日本酒「帰忘郷(きぼうきょう)」醸造へ稲刈り 福島県大熊町大川原地区 避難と復興支援の感謝込め

 

 福島県大熊町大川原地区の実証田で7日、日本酒「帰忘郷(きぼうきょう)」の醸造に向けた稲刈りが行われた。東日本大震災と東京電力福島第一原発事故から間もなく10年6カ月。これまでの支援に対する感謝を日本酒に込め、来春発売する。

 大熊町は避難先である会津若松市への恩返しと特産品開発を目的に昨年、町内で栽培した酒米で初めて日本酒を造った。

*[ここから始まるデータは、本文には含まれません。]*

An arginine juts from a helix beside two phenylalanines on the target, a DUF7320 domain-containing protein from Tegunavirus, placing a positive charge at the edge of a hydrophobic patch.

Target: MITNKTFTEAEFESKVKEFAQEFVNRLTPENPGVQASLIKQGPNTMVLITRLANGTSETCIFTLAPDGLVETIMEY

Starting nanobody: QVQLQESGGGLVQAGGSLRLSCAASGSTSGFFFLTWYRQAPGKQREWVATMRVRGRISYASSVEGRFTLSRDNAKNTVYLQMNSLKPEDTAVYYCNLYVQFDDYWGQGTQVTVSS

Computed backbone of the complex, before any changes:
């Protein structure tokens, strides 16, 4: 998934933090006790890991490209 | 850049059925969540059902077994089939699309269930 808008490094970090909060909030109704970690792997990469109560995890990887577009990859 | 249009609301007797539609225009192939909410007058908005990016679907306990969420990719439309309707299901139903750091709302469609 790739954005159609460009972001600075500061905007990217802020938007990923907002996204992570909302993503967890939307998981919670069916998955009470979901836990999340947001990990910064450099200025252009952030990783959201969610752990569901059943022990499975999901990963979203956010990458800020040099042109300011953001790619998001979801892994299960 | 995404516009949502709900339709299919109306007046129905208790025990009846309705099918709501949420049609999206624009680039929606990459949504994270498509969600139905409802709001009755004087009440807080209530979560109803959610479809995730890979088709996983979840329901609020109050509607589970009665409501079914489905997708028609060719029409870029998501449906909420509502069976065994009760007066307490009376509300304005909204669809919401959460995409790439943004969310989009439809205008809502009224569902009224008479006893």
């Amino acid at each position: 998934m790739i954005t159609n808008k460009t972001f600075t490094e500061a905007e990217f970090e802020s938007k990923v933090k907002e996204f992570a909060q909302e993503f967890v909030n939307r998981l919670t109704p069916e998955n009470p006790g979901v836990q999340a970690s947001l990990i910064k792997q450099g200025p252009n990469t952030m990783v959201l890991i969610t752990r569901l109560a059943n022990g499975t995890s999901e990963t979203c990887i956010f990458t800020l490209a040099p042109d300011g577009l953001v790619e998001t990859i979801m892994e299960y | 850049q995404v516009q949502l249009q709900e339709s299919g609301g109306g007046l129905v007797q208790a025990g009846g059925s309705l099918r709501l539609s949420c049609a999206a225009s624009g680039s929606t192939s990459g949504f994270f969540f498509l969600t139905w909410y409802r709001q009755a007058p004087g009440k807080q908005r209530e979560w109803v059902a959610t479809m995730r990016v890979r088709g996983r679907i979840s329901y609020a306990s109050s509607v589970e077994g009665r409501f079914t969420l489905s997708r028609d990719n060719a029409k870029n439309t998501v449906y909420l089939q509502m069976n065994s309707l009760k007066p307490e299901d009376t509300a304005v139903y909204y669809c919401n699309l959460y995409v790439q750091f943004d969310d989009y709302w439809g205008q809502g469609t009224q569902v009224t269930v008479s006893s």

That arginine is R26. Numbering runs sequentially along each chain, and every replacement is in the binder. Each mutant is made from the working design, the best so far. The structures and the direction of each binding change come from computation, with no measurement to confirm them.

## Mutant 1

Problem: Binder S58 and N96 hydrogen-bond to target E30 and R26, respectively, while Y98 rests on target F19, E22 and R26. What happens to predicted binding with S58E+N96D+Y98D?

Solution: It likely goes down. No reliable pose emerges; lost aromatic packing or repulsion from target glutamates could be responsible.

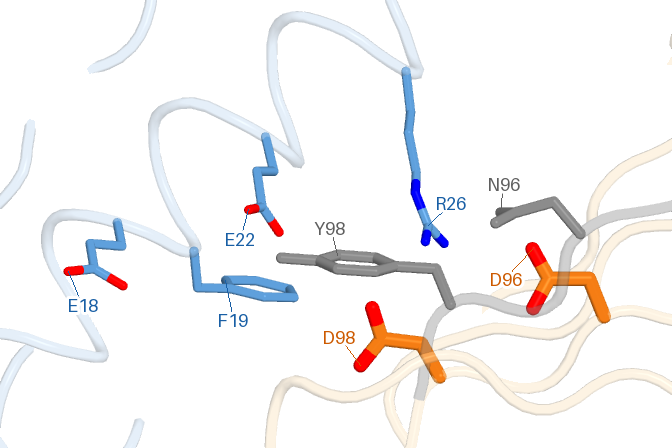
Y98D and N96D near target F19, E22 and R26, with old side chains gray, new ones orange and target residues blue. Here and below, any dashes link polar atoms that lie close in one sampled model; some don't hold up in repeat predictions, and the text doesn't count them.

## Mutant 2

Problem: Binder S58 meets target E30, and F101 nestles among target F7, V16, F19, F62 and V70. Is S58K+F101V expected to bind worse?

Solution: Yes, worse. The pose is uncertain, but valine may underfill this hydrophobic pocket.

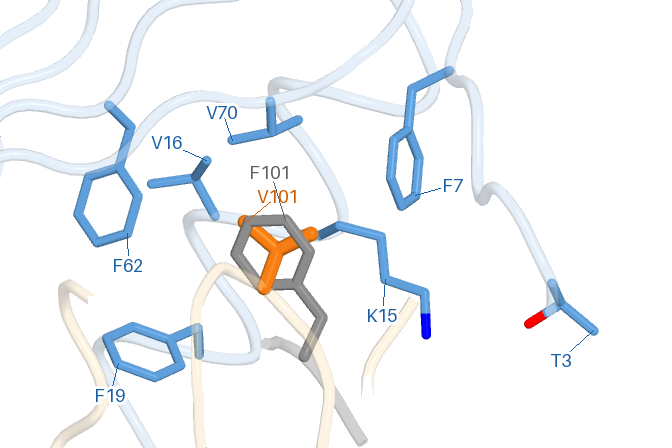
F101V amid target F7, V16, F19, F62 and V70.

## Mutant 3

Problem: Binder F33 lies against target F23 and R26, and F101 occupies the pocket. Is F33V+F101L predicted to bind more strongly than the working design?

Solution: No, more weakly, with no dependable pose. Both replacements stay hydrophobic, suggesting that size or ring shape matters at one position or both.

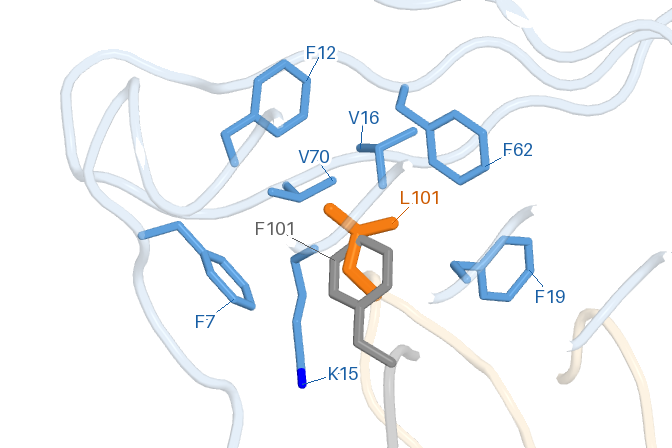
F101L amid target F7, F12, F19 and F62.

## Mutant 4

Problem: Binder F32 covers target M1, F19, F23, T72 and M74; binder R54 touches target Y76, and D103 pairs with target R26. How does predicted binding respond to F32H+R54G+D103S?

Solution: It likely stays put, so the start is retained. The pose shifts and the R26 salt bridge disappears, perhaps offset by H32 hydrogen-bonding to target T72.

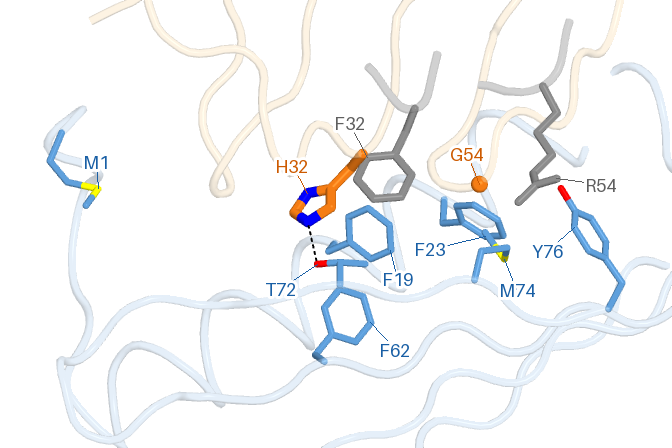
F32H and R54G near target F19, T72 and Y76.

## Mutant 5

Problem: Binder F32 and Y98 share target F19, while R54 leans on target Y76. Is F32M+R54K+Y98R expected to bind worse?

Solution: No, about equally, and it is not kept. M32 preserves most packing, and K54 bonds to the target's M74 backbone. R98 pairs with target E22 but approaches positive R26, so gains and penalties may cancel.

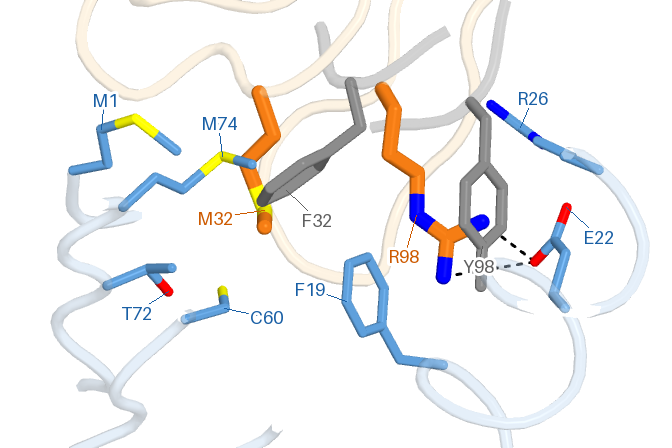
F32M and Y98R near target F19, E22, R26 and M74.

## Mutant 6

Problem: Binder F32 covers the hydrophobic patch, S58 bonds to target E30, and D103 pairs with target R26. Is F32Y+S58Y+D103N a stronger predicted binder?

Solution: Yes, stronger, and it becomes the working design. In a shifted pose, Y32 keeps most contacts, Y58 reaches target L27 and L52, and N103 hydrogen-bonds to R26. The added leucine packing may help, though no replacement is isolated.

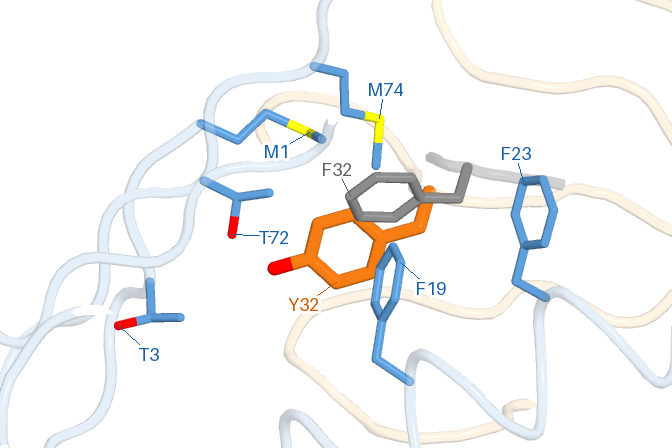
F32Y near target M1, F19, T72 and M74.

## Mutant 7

「会津娘」で名高い会津若松市の高橋庄作酒造店が醸造した。すっきりとした味わいが特徴という。

 昨年は試作品だったが、今年は、おおくままちづくり公社が「大熊町日本酒プロジェクト」を立ち上げ、クラウドファンディングで資金を募った。

 高橋庄作酒造店で720ミリリットルを1600本製造する。来年2月に一般販売を開始する予定。クラウドファンディングの協賛者に返礼品として贈る。

 7日、実証田65アールで、稲刈り機が黄金色に実った酒米「五百万石」を収穫した。稲を栽培した町農業委員会の根本友子会長は「多くの支援への感謝と絆を日本酒に込めた。町内外の多くの人に飲んでもらい、大熊町に思いを寄せてほしい」と願った。